For instance, visual fields have a lot of within-test and between-test variability, so multiple tests are required to reduce the noise. The same is true for optic nerve imaging tests.
“For this reason, visual field trend analysis requires many tests and takes longer to reach a conclusion,” said Dr. Burgoyne.
“The key is to perform frequent examinations—whether visual fields, optic nerve imaging, or both—within the initial follow-up period,” said Dr. Chauhan. He said that six to seven tests within the first two years is probably the minimum number needed to detect rapidly progressing patients.
Performing six visual fields and six imaging tests within two years may not be practical, he acknowledged. “It comes down to which test generally drives your clinical decision-making,” he said. “If you tend to decide on progression based on visual fields, then get six over two years. If you tend to decide based on imaging, then get imaging tests instead.”

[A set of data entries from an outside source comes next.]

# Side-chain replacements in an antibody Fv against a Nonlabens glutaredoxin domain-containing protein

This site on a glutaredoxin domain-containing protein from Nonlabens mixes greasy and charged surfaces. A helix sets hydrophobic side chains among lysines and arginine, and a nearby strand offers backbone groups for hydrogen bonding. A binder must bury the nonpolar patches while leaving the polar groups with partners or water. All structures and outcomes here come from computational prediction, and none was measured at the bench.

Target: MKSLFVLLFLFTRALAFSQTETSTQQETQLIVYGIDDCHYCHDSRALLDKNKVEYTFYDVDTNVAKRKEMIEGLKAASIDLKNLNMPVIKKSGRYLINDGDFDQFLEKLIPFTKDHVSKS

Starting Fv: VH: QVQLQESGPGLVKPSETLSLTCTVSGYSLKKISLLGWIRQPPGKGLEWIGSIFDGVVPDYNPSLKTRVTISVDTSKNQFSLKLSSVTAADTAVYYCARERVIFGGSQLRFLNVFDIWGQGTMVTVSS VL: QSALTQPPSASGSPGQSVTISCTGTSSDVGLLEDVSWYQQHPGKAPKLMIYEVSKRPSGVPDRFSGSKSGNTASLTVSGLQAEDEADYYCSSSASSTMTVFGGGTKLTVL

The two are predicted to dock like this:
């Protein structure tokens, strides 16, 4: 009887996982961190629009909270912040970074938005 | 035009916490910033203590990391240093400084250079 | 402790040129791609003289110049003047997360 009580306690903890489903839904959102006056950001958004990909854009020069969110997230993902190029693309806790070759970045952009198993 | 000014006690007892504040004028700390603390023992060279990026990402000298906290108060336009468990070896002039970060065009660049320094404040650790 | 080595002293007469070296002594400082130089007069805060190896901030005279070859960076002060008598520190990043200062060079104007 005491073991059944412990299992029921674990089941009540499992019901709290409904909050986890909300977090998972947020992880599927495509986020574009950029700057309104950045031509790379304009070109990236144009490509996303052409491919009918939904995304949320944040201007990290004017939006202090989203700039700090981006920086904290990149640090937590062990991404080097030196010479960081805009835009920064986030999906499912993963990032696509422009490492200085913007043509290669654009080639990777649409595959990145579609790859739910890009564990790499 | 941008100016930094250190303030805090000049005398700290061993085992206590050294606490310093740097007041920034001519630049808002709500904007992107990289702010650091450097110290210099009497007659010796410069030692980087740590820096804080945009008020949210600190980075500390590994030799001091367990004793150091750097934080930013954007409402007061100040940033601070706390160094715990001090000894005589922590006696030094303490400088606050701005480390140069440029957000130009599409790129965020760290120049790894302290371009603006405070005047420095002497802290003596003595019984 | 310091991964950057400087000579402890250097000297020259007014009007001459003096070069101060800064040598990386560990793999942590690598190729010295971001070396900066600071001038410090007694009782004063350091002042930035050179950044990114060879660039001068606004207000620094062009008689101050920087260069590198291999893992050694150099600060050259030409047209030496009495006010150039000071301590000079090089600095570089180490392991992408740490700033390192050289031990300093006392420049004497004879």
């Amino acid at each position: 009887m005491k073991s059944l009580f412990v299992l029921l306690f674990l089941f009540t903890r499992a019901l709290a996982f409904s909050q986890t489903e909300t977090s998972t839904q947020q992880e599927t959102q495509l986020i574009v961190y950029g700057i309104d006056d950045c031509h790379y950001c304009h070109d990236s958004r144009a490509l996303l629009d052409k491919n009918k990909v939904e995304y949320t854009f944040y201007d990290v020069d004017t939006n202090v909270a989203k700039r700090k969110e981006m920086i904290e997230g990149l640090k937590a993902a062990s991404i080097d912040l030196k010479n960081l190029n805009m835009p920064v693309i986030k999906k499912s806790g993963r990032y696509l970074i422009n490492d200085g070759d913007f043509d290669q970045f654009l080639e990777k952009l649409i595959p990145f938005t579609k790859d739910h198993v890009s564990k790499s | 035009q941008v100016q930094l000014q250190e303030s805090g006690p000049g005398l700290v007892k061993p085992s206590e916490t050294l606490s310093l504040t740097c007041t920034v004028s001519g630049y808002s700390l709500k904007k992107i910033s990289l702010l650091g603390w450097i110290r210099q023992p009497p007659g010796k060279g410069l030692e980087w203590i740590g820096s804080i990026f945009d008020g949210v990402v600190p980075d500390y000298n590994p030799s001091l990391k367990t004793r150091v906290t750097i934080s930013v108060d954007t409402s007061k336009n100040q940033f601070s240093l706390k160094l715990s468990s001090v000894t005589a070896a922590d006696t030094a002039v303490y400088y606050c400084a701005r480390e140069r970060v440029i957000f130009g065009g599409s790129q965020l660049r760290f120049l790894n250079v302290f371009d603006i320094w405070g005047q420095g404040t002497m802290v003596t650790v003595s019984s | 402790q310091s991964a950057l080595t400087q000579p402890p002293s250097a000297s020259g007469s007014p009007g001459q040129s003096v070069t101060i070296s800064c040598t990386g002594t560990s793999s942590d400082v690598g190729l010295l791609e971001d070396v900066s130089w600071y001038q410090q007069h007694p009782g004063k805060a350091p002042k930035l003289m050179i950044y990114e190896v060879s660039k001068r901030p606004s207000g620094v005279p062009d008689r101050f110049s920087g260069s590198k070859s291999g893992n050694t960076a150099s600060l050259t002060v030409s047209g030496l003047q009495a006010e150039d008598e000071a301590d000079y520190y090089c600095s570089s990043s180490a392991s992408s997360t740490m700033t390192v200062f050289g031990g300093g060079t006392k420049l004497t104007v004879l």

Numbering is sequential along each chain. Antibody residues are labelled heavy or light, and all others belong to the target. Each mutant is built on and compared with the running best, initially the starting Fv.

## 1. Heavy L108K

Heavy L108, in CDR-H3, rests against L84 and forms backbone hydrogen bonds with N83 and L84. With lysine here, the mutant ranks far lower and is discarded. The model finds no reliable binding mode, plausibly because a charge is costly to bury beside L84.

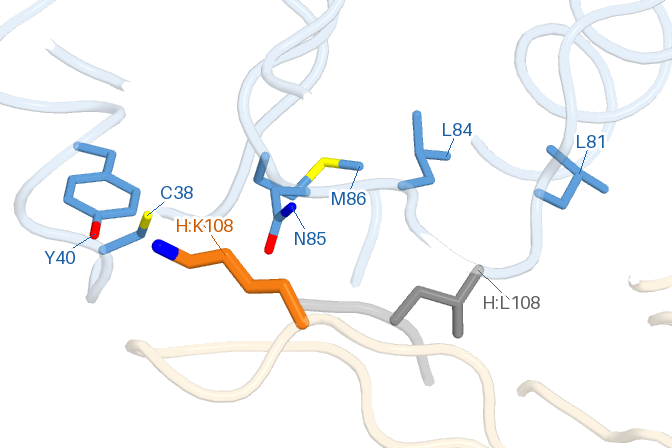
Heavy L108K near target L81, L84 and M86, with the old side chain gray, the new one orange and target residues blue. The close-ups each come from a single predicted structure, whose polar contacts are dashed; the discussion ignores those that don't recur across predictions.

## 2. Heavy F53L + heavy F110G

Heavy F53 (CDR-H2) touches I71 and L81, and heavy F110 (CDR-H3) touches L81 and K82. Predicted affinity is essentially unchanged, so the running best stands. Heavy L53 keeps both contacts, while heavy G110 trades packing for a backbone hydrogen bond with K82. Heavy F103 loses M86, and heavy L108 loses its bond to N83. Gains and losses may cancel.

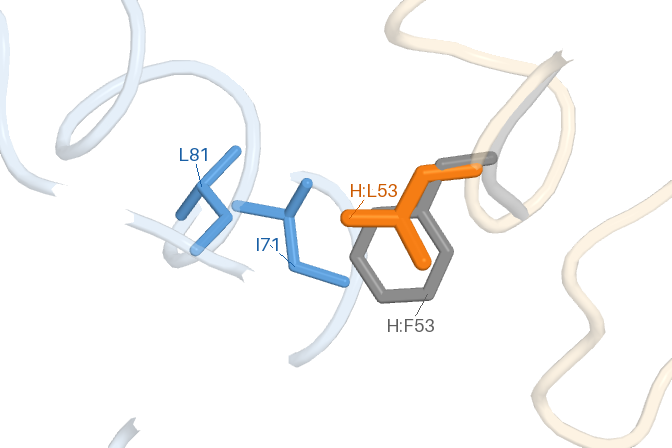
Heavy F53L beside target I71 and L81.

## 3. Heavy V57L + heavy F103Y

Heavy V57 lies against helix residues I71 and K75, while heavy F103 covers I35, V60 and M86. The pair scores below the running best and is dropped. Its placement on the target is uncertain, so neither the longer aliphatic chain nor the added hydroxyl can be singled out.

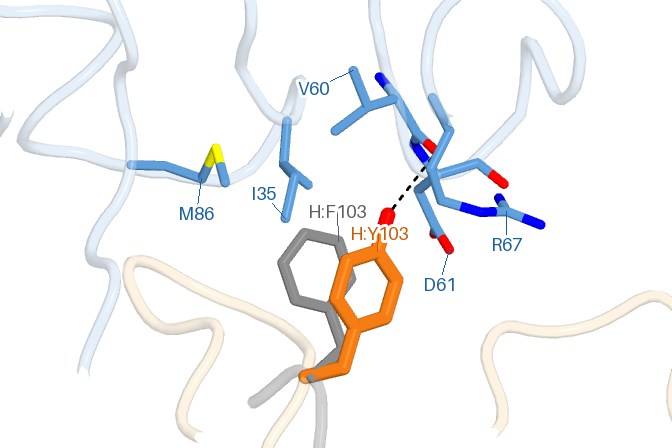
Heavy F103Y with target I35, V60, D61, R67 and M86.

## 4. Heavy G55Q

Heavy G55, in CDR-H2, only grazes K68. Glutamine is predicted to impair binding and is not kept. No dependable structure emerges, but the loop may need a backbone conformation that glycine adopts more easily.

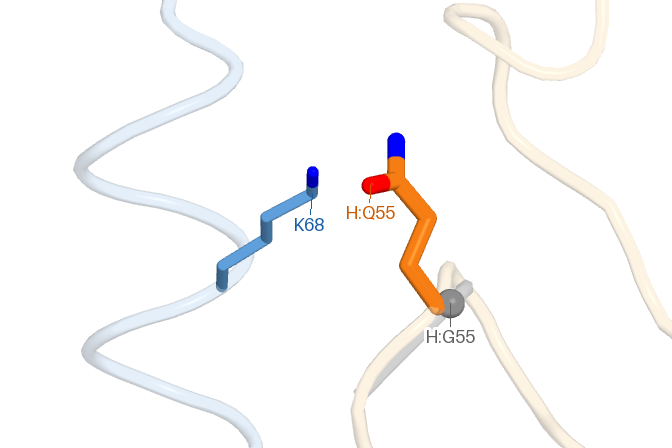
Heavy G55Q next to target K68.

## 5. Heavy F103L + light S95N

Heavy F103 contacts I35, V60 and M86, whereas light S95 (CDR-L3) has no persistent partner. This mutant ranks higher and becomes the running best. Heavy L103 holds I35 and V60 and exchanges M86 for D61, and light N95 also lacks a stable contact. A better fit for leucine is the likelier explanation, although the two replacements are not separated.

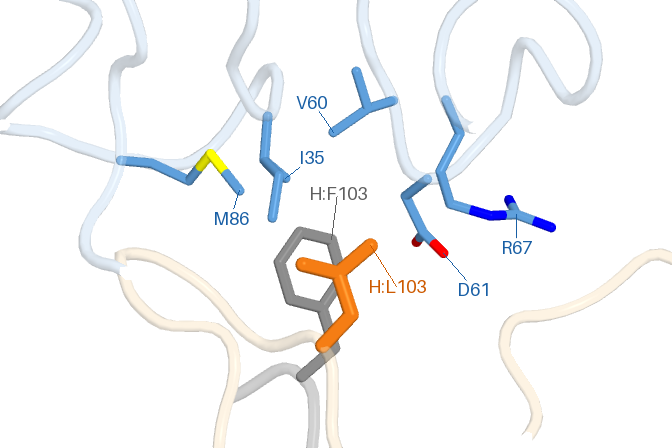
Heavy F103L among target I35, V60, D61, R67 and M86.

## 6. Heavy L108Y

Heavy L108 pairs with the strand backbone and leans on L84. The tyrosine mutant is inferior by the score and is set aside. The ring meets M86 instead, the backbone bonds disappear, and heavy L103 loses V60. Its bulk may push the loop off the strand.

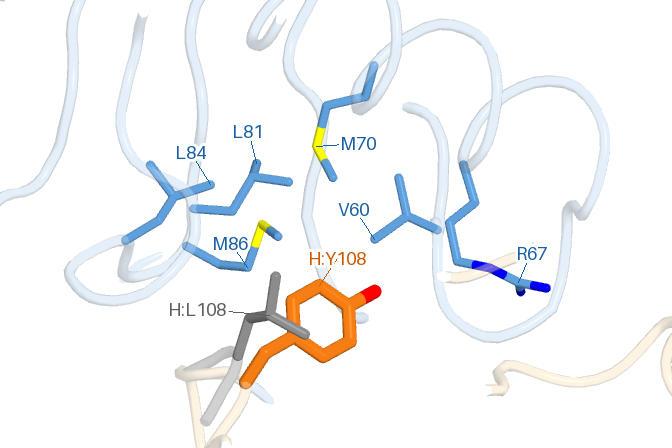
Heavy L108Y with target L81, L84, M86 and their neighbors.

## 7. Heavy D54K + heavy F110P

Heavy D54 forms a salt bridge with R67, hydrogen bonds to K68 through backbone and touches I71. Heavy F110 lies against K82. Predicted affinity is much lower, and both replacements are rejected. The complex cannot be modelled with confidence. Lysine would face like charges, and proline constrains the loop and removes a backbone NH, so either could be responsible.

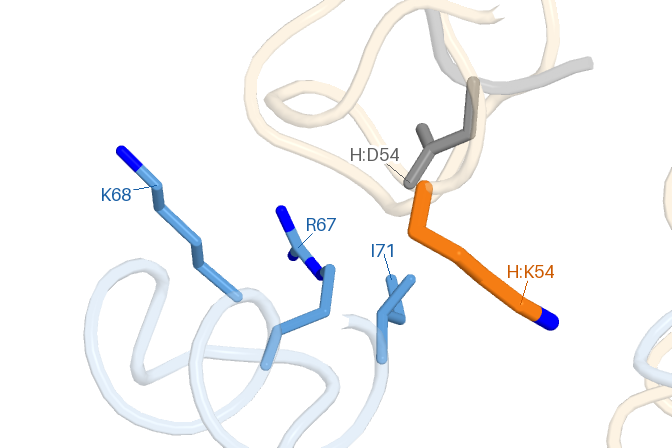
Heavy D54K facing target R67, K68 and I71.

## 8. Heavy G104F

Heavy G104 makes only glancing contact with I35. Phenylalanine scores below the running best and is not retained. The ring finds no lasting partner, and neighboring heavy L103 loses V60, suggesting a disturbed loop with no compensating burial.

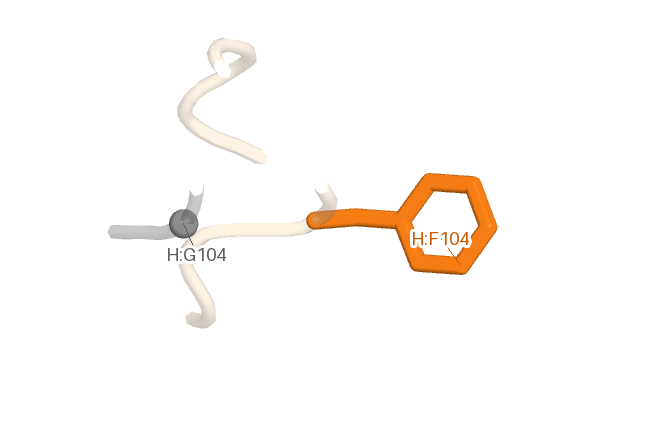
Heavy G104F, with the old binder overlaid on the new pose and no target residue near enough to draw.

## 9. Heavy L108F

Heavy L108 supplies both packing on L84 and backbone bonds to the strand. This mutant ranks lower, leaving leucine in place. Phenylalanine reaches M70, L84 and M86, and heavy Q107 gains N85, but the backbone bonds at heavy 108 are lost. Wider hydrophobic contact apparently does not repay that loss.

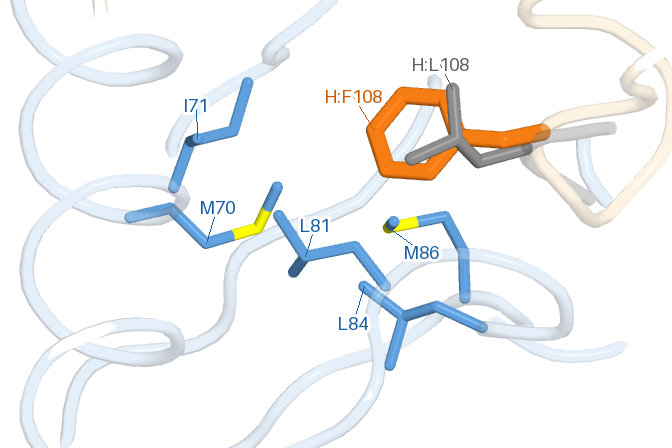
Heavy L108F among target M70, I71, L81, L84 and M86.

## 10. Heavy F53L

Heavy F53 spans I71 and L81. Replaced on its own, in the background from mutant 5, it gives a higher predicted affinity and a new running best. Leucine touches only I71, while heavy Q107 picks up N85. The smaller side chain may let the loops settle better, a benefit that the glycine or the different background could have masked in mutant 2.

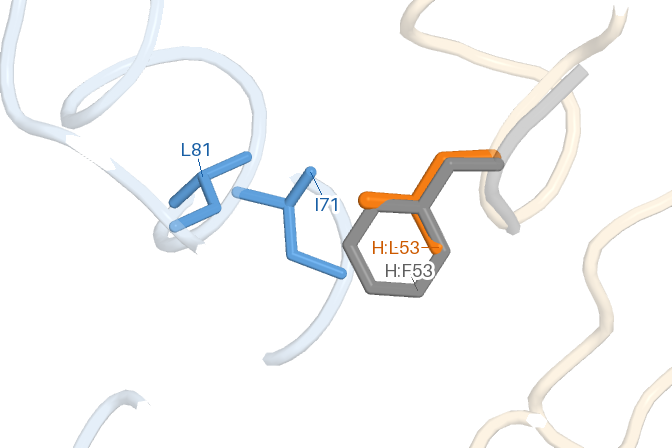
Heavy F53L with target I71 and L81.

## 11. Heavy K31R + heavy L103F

In this era of cost-conscious medical practice, even this many fields may be impractical. And our patients won’t be thrilled at the prospect, either. “Our greatest experience and validation of rate of progression is with visual field testing. It is doubtful that my patients will cheerfully accept field testing two or three times yearly. I look forward to the commercial availability of meaningful progression software for structural testing where patient acceptance will likely be much greater,” Dr. Fechtner said.
Editors’ note: The physicians interviewed did not indicate any financial interests related to their comments.